O veículo, um Chevrolet Captiva com quatro anos, cinzento-metalizado, imobilizou-se na Avenida da República. Não fosse a atmosfera escurecida e o odor a maré baixa na atmosfera, ela ter-se-ia esquecido de que estava tudo fechado. A cidade dormia, o Cantinho do Marquês estava a horas de abrir e o eco das gaivotas assobiava sobre a chapa do veículo. Ele desceu do carro sem bater com a porta, mas fechou-a no rosto dela e nas perguntas que poderia fazer-lhe.

Ficou a vê-lo afastar-se, passar pelo Hotel Guadiana e imiscuir-se nas transversais que iam dar à Praça do Marquês de Pombal. Mentalmente, via as raias de basalto e calcário que ainda no dia anterior pisara, por entre sol e risos. Palmeiras, nuvens no céu. Anunciavam trinta e cinco graus para esse domingo mas ela sentia um frio novo e inesperado infiltrar-se-lhe nos ossos. Reparou na estátua de mármore branco que ostentava uma ode inflamada ao Guadiana. Era uma dama, certamente, mas quem? Jamais saberia, porque não tinha interesse em regressar ali. Pior do que ser agora odiada, odiava-se. A fealdade por vezes dói, de tão fria, e ela estava quase certa de que não voltaria a olhar-se ao espelho. E com essa associação de ideias fê-lo, na esperança que a badana sobre o lugar do passageiro estivesse fechada, mas não estava. E agora também ela fazia parte do carro. Também o rosto dela estava impresso no espelho com meio palmo do carro. As depressões fundas das suas olheiras, o inchado sob os olhos, outrora tão capazes de cativar. Deus, tinha um ar miserável... E o cabelo? Desfeito, indomável. Tentou metê-lo para trás das orelhas, limpou as pálpebras, fungou. Já chorara bastante, choraria o resto depois.

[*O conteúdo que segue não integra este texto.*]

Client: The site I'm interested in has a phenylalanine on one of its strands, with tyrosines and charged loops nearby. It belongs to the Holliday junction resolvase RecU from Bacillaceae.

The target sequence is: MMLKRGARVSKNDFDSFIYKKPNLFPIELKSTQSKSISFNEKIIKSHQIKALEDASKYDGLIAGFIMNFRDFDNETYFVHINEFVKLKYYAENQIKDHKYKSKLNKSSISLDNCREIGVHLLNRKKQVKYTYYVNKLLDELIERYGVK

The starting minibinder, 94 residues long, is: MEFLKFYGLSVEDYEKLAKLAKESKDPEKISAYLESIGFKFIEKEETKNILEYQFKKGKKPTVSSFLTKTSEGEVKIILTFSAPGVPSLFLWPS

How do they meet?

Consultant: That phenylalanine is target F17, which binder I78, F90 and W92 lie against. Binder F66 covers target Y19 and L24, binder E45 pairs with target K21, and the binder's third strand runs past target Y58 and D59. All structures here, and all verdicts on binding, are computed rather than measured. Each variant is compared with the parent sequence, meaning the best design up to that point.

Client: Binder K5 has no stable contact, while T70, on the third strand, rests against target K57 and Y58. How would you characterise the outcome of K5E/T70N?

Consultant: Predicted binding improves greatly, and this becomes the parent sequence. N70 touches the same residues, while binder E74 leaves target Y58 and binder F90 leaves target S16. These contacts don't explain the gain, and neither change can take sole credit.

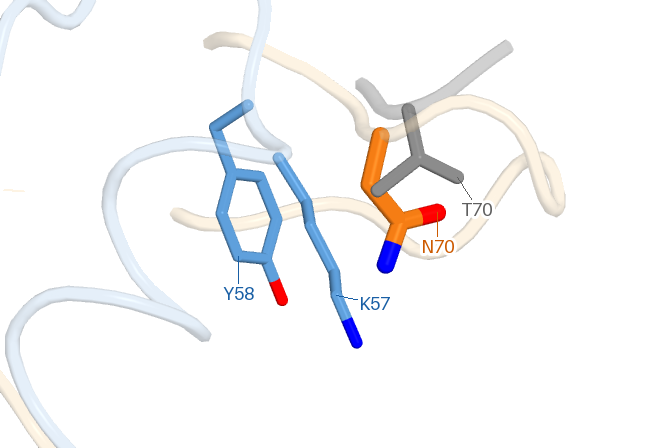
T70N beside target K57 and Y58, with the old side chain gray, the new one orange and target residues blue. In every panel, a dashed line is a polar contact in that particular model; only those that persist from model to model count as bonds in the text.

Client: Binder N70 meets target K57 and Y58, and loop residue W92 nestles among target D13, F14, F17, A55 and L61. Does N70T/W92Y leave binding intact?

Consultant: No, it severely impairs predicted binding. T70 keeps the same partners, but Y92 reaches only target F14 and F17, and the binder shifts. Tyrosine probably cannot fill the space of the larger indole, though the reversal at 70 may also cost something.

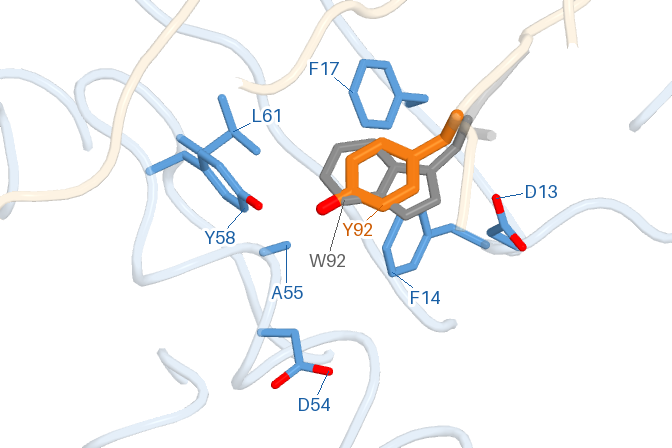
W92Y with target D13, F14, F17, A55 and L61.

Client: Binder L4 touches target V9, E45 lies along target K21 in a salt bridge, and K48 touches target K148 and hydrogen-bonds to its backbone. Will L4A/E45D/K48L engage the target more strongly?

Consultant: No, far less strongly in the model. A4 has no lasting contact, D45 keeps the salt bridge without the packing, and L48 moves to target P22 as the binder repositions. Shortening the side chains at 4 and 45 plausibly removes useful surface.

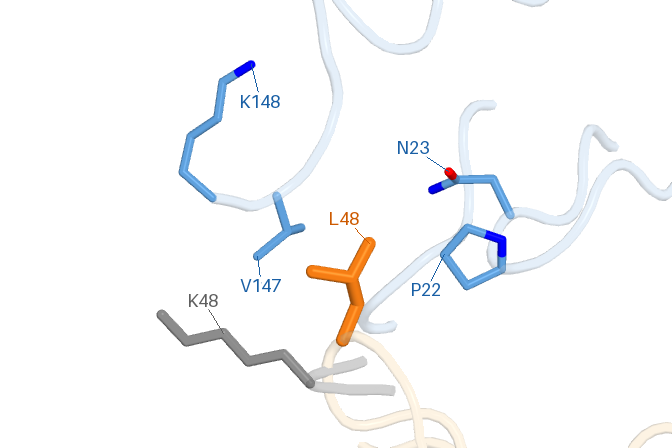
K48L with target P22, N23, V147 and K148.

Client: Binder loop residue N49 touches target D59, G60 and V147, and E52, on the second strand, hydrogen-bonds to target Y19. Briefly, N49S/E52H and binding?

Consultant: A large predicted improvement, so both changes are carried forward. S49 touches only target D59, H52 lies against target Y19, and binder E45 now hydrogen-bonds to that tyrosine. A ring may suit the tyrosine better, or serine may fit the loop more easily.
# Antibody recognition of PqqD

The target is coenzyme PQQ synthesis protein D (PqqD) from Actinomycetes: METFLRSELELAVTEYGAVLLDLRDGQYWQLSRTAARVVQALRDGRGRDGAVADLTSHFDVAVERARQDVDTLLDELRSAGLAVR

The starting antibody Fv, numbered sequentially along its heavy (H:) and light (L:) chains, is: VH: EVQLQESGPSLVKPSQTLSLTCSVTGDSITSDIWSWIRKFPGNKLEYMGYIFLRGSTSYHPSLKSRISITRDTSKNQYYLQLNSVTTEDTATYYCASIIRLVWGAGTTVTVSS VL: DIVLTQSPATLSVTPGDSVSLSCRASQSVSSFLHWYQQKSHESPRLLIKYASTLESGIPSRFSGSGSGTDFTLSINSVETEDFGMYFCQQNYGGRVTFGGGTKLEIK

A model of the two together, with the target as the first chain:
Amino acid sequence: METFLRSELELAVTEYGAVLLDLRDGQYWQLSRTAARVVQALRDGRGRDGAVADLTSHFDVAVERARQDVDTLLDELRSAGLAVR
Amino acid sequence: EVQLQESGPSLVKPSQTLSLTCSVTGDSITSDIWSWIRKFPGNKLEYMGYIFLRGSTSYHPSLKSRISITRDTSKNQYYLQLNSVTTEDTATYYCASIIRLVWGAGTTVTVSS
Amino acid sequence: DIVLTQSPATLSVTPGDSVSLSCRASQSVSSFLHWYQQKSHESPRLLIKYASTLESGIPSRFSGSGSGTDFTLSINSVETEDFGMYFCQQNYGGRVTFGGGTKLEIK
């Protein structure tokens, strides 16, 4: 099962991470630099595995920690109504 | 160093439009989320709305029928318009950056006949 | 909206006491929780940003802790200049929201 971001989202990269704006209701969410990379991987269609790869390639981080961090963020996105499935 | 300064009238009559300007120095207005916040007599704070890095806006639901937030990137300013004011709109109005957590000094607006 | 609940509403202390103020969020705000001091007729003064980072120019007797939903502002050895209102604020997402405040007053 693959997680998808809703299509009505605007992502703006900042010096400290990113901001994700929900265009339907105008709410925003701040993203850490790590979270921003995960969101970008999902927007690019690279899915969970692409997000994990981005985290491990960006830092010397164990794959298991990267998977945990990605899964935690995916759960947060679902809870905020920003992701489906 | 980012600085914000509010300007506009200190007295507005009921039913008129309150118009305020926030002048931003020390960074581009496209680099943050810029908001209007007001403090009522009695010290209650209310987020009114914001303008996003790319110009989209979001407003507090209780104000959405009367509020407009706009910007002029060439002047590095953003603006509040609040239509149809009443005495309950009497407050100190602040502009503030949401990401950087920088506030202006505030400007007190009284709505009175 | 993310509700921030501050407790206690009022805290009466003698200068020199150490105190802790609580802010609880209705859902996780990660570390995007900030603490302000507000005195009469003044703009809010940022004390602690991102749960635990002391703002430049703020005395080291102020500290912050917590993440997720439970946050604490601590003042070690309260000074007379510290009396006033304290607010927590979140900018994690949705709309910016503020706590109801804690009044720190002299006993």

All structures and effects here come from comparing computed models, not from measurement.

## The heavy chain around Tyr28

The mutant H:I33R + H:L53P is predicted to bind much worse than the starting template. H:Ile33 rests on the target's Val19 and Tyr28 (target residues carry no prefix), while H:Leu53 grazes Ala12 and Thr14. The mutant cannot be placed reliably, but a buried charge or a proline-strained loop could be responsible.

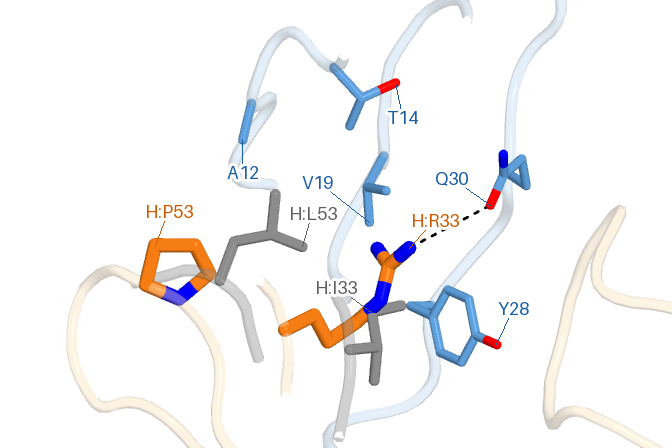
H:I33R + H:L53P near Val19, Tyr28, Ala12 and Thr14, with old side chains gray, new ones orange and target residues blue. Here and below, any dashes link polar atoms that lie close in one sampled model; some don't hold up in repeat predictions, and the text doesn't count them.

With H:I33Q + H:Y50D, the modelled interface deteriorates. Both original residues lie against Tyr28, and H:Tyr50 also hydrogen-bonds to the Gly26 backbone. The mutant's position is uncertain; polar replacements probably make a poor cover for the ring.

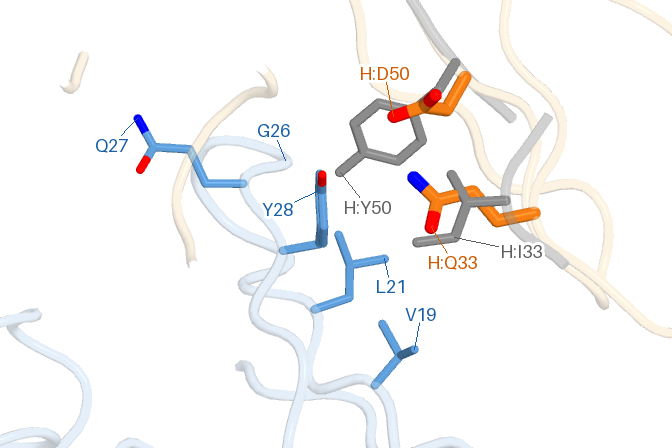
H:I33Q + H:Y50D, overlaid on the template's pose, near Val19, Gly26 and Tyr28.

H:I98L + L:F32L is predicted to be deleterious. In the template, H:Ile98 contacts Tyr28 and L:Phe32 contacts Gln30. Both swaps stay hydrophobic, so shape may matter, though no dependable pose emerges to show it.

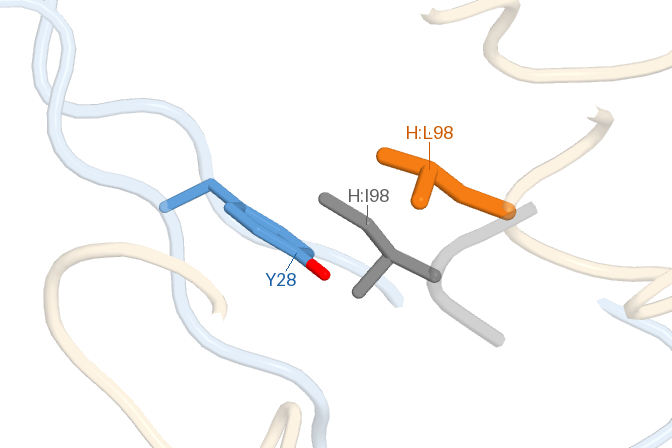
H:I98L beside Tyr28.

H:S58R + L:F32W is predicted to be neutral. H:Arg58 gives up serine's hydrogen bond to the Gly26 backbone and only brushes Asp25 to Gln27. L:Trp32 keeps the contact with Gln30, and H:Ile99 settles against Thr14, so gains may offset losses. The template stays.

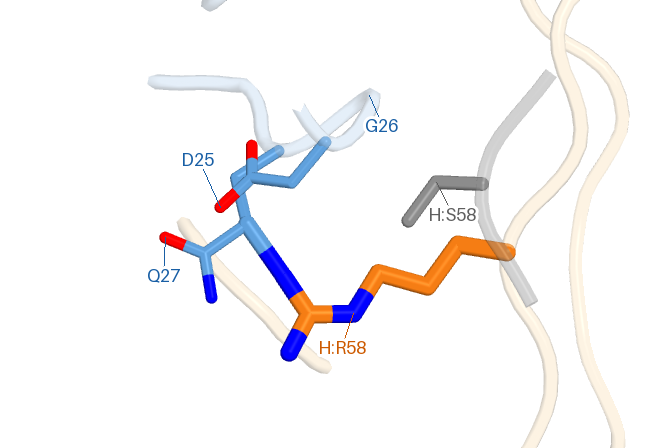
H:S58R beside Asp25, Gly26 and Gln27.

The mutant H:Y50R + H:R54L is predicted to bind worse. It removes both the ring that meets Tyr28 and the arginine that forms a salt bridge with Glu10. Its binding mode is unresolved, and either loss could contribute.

O cintilar de qualquer coisa na água chamou-lhe a atenção. Ele deixara o carro virado para a marina, Espanha saudava-a e os barcos a motor ondeavam ritmadamente sobre o Guadiana. Abriu a porta por impulso. Ele estava a demorar, não estava? Fechou a porta com a anca sem se dar ao trabalho de retirar a chave para trancar o  Chevrolet. Estava a poucos metros do beiral e foi para lá que se encaminhou. Agarrou a protecção metálica, minuciosamente pintada de branco, dedicou um instante a ler uma das arestas respeitantes à estatua de mármore que ornamentava a frente ribeirinha. Leu qualquer coisa a respeito do esplendor de um céu azul. E então deu atenção às águas do Guadiana, nessa manhã ligeiramente esverdeadas. Apoiou-se melhor na balaustrada, mordeu o lábio e discerniu uma garrafa de plástico que boiava, tocada por uma língua discreta de sol. Era demasiado cedo. Olhou para um lado e para o outro. Olhou para a água novamente. Aquela garrafa era a única coisa que conspurcava a limpidez daquelas águas, a despeito dos motores dos barcos. Olhou para trás, sobre o ombro, prendendo-se firmemente ao frio da protecção. Ele ainda não voltara.